優しい母を、怒った母を、泣いた母を、笑った母を……。


いつもずっと傍にいてくれた母。


眠れないときはお話聞かせてくれた母。


一緒にご飯を作って笑ってくれた母。


名前を呼んであたまを撫でてくれた母。


 美味しいごはんを食べさせてくれた。

面白いこと沢山教えてくれた。

楽しい場所にいっぱい連れてってくれた。

泣き虫な自分をいつだって抱きしめてくれた。

転んだ時も怪我した時も泣いちゃだめだよって励ましてくれた。

寝たふりしたら抱っこしてくれた。


大好きな母を、何度も、何度も、何度も。


「ほかにも……ほかにも……――」


 叫ぶ度に涙を流してなお、それは止むことはなかった。

声が枯れ、嗚咽交じりに言葉を失っても、涙で視界がなにもかも滲んで訳が分からなくなっても。

その想いと叫びが止むことは永遠になかった。

ライラの肩を抱きながら入り口の窓越しに、イスタさんが見えた。


ありがとうございます。


 そう言われた気がした。

あれ――俺…………。


「あ……あれ……。
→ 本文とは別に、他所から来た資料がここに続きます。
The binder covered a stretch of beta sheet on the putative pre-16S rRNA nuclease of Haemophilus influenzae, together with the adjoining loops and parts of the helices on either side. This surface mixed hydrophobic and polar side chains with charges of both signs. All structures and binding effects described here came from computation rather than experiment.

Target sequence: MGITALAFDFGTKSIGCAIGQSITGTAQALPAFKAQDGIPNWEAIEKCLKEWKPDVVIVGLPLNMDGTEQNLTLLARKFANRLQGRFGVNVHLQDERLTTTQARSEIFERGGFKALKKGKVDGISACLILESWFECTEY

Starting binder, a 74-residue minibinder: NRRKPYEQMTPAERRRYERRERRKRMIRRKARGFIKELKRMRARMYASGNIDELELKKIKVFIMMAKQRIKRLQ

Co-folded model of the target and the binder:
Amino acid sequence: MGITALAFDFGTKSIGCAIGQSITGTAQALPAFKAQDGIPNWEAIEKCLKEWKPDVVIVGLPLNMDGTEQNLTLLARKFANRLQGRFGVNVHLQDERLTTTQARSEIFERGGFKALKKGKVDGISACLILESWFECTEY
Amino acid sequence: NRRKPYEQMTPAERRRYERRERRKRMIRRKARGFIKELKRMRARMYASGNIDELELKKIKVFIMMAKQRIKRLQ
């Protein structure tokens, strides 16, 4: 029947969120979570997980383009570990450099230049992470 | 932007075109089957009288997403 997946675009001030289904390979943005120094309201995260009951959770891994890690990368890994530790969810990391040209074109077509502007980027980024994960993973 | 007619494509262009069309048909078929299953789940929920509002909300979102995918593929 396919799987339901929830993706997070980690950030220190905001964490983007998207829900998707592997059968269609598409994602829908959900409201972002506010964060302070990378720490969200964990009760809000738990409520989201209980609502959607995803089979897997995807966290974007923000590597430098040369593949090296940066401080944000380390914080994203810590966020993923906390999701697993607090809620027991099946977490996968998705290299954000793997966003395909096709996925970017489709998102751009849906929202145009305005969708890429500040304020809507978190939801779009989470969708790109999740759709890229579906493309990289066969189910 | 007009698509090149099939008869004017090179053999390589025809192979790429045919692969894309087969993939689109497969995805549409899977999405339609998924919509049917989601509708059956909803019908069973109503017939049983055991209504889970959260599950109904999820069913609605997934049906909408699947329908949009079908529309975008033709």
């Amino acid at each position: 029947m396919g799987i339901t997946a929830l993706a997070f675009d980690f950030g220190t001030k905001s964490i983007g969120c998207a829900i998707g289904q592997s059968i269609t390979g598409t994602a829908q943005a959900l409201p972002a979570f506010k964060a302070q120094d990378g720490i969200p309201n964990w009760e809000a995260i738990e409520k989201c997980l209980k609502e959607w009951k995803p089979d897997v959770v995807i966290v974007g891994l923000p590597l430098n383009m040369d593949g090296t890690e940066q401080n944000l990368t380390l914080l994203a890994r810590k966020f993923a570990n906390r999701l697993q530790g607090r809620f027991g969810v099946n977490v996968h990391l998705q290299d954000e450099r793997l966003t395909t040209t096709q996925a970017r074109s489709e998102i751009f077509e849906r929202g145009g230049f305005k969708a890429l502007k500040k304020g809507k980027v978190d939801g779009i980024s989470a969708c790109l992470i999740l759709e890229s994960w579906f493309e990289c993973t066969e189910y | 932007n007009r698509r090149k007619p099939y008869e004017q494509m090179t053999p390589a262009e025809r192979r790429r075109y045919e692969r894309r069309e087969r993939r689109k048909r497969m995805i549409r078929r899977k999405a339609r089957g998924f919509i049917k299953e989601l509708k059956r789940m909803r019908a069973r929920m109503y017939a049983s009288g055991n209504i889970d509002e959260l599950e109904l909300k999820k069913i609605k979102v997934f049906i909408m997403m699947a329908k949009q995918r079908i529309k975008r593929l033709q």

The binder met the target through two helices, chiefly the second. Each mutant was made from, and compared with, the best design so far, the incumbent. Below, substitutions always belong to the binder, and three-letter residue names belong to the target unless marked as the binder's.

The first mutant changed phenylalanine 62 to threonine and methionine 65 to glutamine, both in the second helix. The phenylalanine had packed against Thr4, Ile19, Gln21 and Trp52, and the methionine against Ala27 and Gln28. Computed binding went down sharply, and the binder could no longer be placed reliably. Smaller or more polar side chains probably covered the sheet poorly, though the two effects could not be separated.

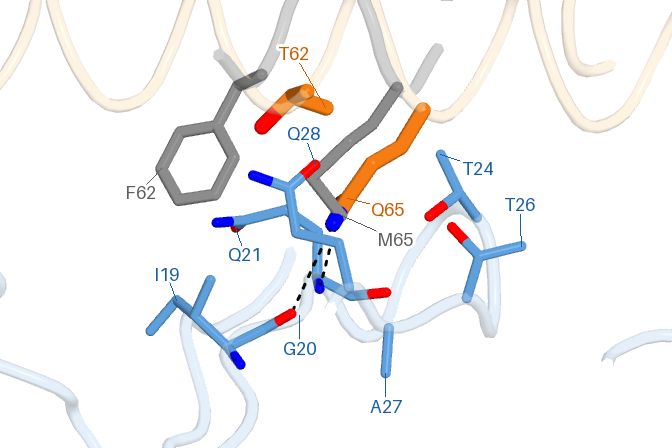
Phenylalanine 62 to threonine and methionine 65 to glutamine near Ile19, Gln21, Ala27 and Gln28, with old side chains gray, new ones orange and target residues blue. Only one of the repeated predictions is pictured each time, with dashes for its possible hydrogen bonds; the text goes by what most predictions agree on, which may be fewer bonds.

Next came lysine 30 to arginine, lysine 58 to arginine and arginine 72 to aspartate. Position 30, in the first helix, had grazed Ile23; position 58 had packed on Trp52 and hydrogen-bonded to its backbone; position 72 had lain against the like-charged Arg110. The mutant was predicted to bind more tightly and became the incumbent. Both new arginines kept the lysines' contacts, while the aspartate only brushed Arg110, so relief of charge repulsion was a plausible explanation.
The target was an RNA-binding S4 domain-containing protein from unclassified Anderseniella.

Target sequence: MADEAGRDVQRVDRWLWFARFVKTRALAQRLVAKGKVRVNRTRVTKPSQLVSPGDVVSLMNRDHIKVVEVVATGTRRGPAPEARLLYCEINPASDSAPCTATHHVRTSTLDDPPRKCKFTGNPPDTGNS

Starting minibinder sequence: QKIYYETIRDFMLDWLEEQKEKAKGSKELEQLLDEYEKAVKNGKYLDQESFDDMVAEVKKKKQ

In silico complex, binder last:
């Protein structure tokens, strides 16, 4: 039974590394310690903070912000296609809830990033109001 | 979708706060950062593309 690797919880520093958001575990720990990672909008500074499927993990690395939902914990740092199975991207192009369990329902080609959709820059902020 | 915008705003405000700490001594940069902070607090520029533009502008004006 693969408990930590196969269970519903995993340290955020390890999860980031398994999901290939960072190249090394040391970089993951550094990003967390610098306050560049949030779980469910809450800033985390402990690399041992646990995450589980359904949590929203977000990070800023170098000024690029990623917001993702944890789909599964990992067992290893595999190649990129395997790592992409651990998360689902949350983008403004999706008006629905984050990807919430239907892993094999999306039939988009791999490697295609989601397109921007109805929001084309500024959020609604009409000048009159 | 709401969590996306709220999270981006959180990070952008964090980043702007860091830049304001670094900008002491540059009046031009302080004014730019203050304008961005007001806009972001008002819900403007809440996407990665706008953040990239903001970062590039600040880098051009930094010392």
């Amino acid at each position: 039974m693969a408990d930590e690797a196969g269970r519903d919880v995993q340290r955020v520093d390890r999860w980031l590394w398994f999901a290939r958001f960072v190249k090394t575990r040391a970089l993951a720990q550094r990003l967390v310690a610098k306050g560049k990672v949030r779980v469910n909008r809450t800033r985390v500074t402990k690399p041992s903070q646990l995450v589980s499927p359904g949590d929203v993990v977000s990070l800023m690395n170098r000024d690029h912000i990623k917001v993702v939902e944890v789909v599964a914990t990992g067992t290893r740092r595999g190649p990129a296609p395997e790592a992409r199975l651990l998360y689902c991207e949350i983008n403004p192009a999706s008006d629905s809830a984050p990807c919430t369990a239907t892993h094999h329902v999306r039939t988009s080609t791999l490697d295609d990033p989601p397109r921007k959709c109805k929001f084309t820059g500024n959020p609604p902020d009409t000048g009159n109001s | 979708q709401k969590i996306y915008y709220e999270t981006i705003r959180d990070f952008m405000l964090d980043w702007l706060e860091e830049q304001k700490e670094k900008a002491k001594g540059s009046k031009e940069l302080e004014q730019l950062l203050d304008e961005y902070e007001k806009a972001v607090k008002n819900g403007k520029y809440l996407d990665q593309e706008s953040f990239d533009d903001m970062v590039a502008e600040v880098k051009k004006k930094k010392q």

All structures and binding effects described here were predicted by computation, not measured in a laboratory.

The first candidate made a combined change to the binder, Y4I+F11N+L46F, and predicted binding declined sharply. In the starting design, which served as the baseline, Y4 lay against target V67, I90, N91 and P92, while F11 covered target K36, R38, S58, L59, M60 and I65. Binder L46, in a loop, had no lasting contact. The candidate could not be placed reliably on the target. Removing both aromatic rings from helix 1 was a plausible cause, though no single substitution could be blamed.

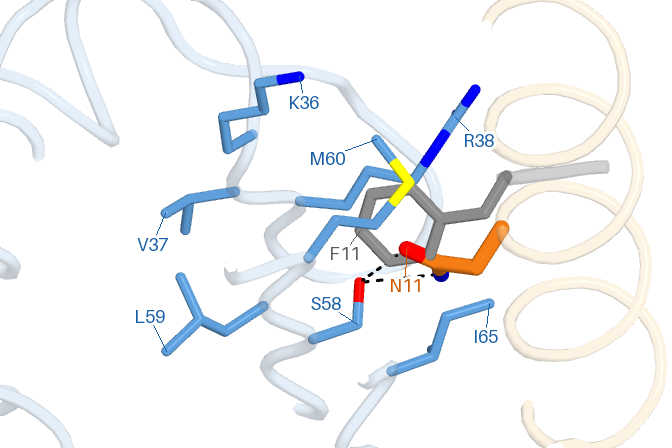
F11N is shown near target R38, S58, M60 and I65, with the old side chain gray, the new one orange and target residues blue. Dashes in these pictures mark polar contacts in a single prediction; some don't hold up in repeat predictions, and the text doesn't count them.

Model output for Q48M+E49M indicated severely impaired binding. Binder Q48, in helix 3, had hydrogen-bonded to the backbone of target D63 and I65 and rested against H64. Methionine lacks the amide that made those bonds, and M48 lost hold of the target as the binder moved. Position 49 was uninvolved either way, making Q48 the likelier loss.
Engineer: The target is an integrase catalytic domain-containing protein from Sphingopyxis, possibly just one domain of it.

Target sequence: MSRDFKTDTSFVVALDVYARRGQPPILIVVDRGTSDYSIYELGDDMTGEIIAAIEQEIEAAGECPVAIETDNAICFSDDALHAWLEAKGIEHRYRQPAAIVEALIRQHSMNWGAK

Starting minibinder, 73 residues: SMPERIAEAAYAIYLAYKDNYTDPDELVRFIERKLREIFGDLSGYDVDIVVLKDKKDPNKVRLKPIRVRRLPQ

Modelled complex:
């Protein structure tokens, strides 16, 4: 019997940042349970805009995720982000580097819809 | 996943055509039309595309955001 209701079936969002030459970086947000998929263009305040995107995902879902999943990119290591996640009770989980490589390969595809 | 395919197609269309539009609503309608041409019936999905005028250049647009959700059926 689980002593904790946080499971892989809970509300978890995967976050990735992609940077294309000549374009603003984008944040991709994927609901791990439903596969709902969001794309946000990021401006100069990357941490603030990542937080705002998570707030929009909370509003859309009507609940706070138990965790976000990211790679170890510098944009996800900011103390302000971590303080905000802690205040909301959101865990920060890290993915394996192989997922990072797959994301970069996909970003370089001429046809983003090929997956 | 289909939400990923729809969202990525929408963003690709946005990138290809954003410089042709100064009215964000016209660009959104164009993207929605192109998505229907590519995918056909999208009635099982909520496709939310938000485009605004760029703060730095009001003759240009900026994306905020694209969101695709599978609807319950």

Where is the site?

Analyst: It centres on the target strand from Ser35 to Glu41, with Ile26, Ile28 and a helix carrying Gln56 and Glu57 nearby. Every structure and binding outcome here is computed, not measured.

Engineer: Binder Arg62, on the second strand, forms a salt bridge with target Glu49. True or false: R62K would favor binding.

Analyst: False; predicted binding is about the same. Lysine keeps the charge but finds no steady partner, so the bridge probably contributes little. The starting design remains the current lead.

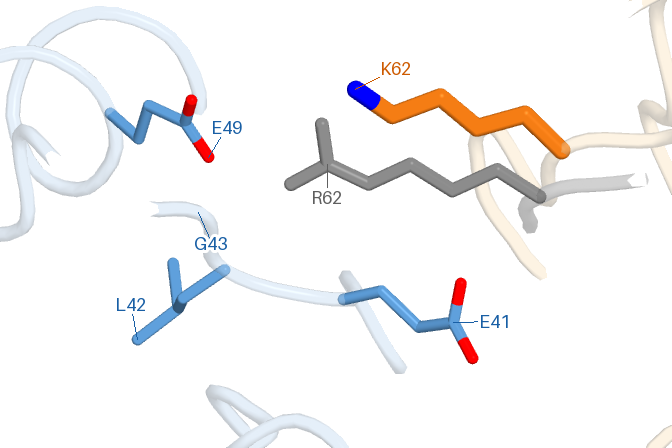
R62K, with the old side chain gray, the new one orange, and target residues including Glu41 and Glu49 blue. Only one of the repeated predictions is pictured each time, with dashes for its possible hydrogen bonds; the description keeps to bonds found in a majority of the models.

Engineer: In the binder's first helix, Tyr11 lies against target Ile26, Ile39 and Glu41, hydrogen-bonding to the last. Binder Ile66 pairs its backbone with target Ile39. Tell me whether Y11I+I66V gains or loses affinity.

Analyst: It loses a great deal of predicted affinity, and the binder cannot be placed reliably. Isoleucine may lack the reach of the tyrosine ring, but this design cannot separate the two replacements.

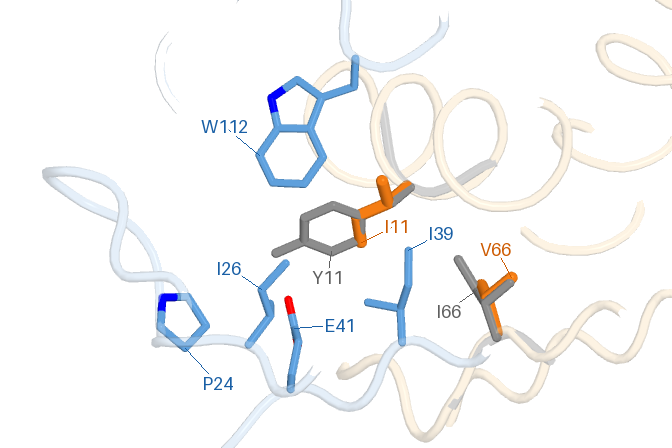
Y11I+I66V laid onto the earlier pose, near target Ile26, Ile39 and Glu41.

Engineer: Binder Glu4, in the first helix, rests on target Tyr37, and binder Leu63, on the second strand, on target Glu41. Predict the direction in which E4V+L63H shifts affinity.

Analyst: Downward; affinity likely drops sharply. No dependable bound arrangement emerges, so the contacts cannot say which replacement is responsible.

」


 その時、いつのまにか自分が泣いていることに気付いて、驚いた。

別に、悲しくはない。

ライラに共感して涙が流れたわけでもない。

もっと別の、例えようのない感覚。


 知らないところの――懐かしいなにか……。

温かい――なにかなんだ……。


喉の痛みに耐えながら、ライラとの対話を続ける。


「おかぁさんのこと、好き?」


「だいすき……。だいすき……。だいすき……。だいだいだいすきだよ……。」


 涙が零れ「だいすき」と口にする度に、母との思い出を、母と育んだ愛の深さをライラは確かめていたと思う。

それはもう、奇跡なんてちっぽけに思える程、十分に伝わっていた。

ライラにも、ライラの母にも、他人である俺にだって。


もう、いいよな――


 頬を涙が伝った。

俺は手袋を外し、ライラに触れる。